无论什么原因,这里可不是解决问题的地方。那名警员站在几码开外的地方,假装自己没在偷听。那个偷车贼更夸张,干脆懒洋洋地倚在最高一级的石阶上,一边吐着烟圈,一边瞧着萨拉对着手机发火,毫不掩饰脸上的幸灾乐祸之情。
“听着鲍勃,我现在没空深究这些,今天一下午都要出庭。你找个时间用办公室的电话打给她,瞧瞧她怎么样了,行吗?再见。”
当萨拉转身返回法庭的时候,和一个往外走的男人撞在了一起。“哦,对不起。”
“萨拉!你这个故意唱反调的人,我找的就是你!”特里·贝特森抓着她的胳膊。“愿意赏光一起吃个饭吗?”
“现在……不是特别方便,特里。”
“胡说八道。我保证绝口不提案子的事。就是去‘红狮’酒吧吃个馅饼而已。”
萨拉叹息一声,特里肯定是为了案子才来的,也许是关于他下午出庭作证的事。如果他们两个不聊案子,吃个饭也未尝不可。要不然萨拉就只能郁闷地独自用餐了,那种滋味可不好受。

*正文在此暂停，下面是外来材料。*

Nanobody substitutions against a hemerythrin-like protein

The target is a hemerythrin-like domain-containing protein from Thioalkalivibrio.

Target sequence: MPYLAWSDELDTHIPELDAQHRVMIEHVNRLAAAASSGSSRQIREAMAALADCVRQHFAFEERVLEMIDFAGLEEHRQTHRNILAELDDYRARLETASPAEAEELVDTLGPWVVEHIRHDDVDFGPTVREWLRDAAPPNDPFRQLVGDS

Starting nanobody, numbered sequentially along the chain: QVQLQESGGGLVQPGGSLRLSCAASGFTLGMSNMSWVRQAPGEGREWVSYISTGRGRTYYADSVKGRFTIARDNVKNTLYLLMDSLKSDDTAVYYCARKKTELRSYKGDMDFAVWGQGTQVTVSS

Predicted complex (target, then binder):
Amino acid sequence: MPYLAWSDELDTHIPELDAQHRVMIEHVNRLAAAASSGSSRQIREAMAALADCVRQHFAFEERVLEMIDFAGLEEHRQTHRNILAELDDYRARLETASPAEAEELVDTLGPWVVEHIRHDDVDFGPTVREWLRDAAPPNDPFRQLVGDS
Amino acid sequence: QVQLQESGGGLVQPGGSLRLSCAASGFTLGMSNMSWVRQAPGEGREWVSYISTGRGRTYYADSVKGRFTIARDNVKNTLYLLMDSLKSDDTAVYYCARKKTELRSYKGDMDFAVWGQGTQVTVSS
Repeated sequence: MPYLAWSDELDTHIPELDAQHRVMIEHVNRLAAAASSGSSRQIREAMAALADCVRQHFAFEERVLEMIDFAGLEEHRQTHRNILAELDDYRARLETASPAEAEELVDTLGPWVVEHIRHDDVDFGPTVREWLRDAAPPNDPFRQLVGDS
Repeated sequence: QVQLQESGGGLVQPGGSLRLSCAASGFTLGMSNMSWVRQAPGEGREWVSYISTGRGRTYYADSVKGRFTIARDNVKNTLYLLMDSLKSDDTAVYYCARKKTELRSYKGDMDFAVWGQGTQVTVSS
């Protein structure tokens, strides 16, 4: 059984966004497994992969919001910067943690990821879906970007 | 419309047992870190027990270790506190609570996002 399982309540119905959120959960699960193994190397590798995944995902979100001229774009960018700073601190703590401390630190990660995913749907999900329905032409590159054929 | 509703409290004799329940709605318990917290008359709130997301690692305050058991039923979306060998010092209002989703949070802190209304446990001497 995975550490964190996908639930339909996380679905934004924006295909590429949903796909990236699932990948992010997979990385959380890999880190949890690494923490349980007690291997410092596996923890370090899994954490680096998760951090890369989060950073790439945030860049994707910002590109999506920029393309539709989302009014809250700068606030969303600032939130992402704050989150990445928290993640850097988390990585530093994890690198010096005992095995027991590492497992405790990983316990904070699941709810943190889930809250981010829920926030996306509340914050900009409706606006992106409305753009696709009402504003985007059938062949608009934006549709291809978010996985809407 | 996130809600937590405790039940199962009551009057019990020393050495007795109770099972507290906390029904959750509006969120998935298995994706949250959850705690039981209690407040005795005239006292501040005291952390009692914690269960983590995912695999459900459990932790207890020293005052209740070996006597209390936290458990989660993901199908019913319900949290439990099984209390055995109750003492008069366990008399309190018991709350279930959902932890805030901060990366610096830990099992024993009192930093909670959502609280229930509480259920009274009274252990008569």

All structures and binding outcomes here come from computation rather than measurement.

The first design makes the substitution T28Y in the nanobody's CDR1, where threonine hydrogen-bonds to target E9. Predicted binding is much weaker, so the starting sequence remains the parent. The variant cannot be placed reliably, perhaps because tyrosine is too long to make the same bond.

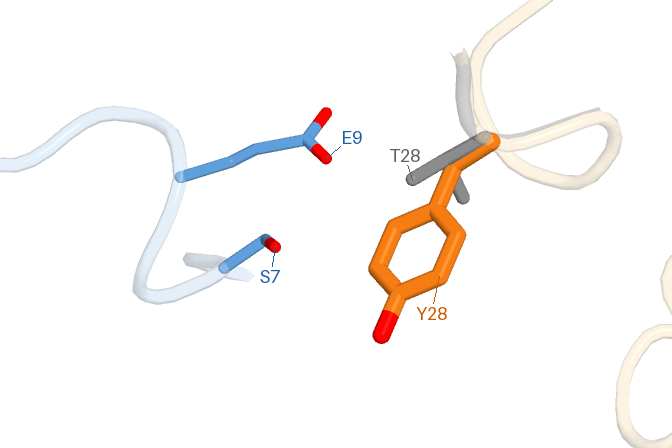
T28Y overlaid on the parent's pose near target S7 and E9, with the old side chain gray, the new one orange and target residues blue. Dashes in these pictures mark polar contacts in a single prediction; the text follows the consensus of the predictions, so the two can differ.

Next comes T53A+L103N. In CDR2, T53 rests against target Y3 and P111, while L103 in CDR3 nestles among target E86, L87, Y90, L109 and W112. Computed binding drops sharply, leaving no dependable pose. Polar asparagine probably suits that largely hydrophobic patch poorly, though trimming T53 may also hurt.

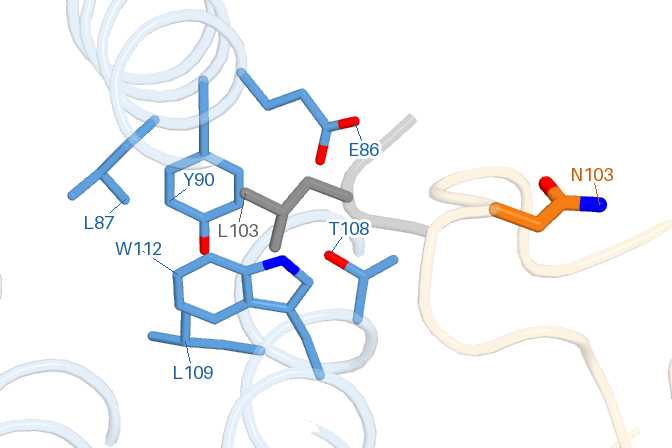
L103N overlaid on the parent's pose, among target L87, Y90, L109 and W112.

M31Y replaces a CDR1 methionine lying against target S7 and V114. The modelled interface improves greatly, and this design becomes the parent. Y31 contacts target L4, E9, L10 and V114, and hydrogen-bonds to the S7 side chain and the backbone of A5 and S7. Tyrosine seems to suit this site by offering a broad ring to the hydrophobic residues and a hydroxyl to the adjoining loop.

萨拉不知道为什么这位督察如此兴高采烈,他下午要进行的举证可是漏洞百出,也许他还没意识到这一点吧。不管怎样,这样一来反而对自己有利。也许他不是全世界最机敏的督察,但他确实很英俊。
“好吧,等我脱掉袍子就出来。”
“我在这等你。”
究竟萨拉听没听到这几个字,特里并不清楚,但6分钟之后他们已经在小酒馆角落里的一张桌子面对面地坐下了。特里把刚买的两扎啤酒放在面前的小圆桌上,还撂下一张白色编码牌,叫到号的时候才能拿到大厨的私家秘制肉汁馅饼。空间太狭窄,他们被挤得膝盖碰膝盖。特里咧嘴一笑,挥手让萨拉收回刚从钱包里抽出来的纸币。
“我请客。”
“哦,不,我可不能让一个控方证人用午餐就把我‘贿赂’了。再说了,今天下午我对你的盘问一结束,你肯定就恨不得立马把钱要回去了。”
“听着怪不吉利的。”他举起酒杯。“我预祝哈克先生一个漫长痛苦的刑期。”
“特里!你再多说一个字,我立马就走。不谈工作的,记得吗?”
“记得。”女服务生端来了馅饼和一罐肉汁,同时也送来了雪白的餐巾和闪亮的刀叉。特里帮两人的馅饼都涂上肉汁,面带微笑。“来这地方吃饭是我们把坏人送上法庭的少数奖励之一。每次案件没有丝毫进展,我就只能去警局餐厅吃。”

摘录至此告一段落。